[[ RECORD SET open ]]

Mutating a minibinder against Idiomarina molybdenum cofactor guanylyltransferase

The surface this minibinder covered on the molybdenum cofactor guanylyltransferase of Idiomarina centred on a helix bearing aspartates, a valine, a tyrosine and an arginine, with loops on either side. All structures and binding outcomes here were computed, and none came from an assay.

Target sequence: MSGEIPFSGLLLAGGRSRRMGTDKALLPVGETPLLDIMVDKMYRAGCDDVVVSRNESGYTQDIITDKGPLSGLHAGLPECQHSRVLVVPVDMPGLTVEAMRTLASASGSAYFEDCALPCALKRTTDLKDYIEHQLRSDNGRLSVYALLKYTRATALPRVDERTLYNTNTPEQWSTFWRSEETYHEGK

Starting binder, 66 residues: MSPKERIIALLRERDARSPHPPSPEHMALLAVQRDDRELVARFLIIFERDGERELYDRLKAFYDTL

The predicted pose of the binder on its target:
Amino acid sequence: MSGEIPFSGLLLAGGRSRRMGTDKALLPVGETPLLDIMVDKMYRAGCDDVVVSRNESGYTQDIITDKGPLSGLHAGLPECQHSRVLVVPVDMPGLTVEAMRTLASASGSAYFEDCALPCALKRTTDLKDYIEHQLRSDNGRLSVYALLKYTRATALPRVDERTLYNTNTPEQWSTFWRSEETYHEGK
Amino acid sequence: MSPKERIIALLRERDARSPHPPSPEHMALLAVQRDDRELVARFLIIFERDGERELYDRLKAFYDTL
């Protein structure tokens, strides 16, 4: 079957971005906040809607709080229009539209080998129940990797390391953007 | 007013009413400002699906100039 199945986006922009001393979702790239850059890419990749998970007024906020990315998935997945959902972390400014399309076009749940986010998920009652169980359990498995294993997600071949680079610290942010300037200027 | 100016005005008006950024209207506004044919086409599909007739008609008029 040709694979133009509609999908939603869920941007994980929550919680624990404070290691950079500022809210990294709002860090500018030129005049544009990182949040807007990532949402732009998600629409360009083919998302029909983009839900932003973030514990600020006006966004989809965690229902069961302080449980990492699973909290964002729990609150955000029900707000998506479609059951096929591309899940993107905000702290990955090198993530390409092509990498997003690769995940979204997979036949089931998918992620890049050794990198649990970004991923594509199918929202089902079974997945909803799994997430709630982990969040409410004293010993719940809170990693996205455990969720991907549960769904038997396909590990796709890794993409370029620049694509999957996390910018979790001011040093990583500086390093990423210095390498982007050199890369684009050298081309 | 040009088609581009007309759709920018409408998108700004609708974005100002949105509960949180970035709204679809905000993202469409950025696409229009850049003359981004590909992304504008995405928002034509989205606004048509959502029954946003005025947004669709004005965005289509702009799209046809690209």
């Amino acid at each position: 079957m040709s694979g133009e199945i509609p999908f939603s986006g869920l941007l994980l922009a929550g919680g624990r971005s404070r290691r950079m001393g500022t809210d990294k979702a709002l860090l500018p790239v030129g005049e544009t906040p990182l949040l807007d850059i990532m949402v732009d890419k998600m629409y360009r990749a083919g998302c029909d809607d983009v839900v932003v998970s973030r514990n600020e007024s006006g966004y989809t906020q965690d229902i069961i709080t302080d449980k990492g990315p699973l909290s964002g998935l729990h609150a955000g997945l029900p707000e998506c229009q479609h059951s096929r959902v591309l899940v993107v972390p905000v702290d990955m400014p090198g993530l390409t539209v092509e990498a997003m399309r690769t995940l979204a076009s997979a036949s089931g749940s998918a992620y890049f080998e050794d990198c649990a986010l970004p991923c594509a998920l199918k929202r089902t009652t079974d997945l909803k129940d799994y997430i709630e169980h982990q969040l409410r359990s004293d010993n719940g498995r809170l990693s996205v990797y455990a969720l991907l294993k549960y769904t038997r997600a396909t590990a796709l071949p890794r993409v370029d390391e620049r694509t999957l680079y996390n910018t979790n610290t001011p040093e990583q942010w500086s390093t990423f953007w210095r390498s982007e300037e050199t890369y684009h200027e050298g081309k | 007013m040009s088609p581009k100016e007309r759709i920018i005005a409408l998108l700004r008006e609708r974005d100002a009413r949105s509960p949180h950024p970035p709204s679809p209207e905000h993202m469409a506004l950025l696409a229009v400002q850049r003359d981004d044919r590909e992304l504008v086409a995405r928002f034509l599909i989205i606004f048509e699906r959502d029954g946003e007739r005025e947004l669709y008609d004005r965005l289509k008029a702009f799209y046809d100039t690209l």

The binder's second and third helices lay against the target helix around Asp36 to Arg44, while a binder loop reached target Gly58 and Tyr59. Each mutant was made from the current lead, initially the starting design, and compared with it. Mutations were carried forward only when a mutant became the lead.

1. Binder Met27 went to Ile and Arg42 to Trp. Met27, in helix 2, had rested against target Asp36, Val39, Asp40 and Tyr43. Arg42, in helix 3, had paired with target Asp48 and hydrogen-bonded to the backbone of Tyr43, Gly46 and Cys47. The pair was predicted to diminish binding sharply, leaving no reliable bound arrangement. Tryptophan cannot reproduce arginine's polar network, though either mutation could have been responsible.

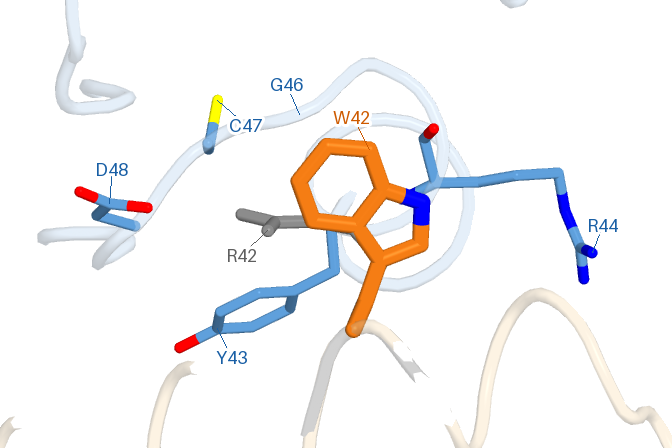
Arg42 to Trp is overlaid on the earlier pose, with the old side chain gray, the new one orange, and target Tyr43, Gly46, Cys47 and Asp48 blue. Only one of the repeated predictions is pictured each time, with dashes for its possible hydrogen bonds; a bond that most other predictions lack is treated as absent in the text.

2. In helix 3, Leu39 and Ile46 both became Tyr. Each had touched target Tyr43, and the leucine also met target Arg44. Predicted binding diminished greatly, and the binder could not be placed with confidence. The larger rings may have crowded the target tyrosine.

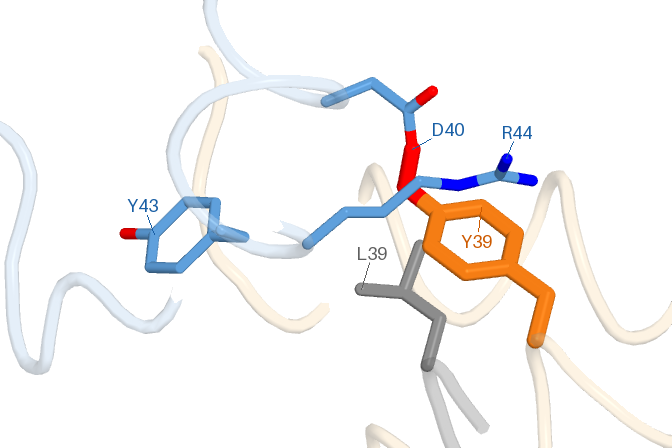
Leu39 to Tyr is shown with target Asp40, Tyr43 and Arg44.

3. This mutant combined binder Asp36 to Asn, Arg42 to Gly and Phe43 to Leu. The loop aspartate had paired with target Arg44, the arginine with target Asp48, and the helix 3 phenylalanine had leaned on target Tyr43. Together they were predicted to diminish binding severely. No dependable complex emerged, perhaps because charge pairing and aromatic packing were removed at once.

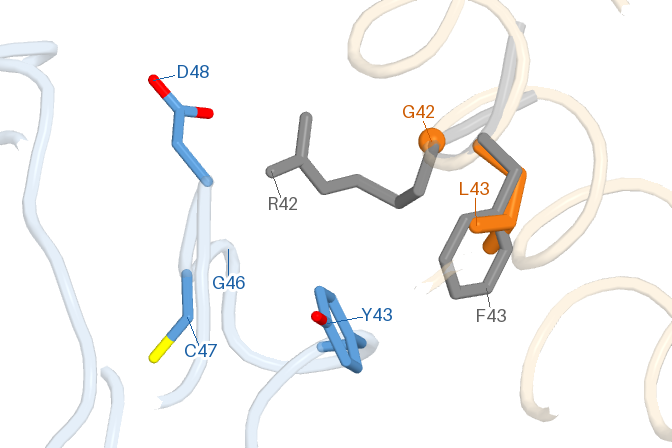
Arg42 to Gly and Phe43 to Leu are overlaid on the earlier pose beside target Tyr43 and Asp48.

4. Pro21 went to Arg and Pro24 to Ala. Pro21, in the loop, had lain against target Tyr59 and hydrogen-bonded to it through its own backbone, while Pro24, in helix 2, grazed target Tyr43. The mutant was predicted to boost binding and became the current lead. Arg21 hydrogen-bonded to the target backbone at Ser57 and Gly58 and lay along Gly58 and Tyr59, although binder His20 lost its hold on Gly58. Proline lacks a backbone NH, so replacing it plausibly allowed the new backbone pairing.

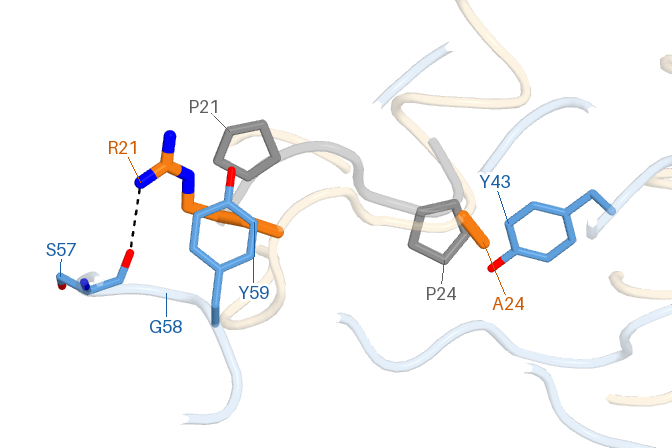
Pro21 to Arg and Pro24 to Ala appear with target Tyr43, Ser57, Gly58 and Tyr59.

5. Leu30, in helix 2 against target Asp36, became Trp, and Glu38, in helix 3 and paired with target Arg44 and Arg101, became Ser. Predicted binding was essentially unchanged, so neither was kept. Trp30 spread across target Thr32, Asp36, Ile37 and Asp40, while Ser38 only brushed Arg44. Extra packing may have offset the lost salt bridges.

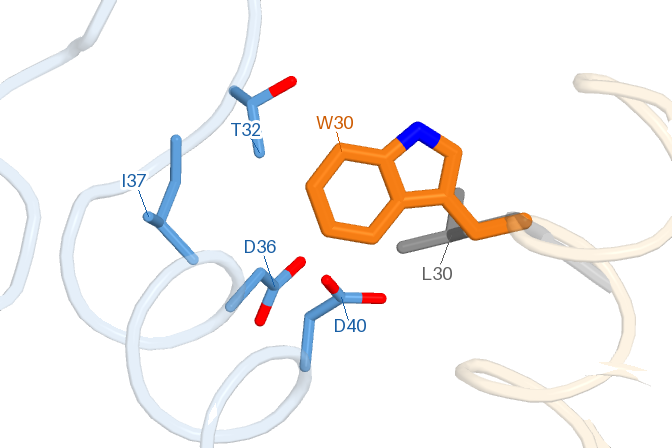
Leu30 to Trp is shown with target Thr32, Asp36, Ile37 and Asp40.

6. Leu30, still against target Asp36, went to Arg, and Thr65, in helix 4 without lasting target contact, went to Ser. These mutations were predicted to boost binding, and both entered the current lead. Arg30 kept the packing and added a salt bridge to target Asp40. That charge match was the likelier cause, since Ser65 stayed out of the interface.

[[ RECORD SET closed ]]

TASK: From the records above, copy only the lines running from the line holding "3. This mutant" through the line holding "Pro21 to Arg", with no pictures.

REPLY:
3. This mutant combined binder Asp36 to Asn, Arg42 to Gly and Phe43 to Leu. The loop aspartate had paired with target Arg44, the arginine with target Asp48, and the helix 3 phenylalanine had leaned on target Tyr43. Together they were predicted to diminish binding severely. No dependable complex emerged, perhaps because charge pairing and aromatic packing were removed at once.

Arg42 to Gly and Phe43 to Leu are overlaid on the earlier pose beside target Tyr43 and Asp48.

4. Pro21 went to Arg and Pro24 to Ala. Pro21, in the loop, had lain against target Tyr59 and hydrogen-bonded to it through its own backbone, while Pro24, in helix 2, grazed target Tyr43. The mutant was predicted to boost binding and became the current lead. Arg21 hydrogen-bonded to the target backbone at Ser57 and Gly58 and lay along Gly58 and Tyr59, although binder His20 lost its hold on Gly58. Proline lacks a backbone NH, so replacing it plausibly allowed the new backbone pairing.

Pro21 to Arg and Pro24 to Ala appear with target Tyr43, Ser57, Gly58 and Tyr59.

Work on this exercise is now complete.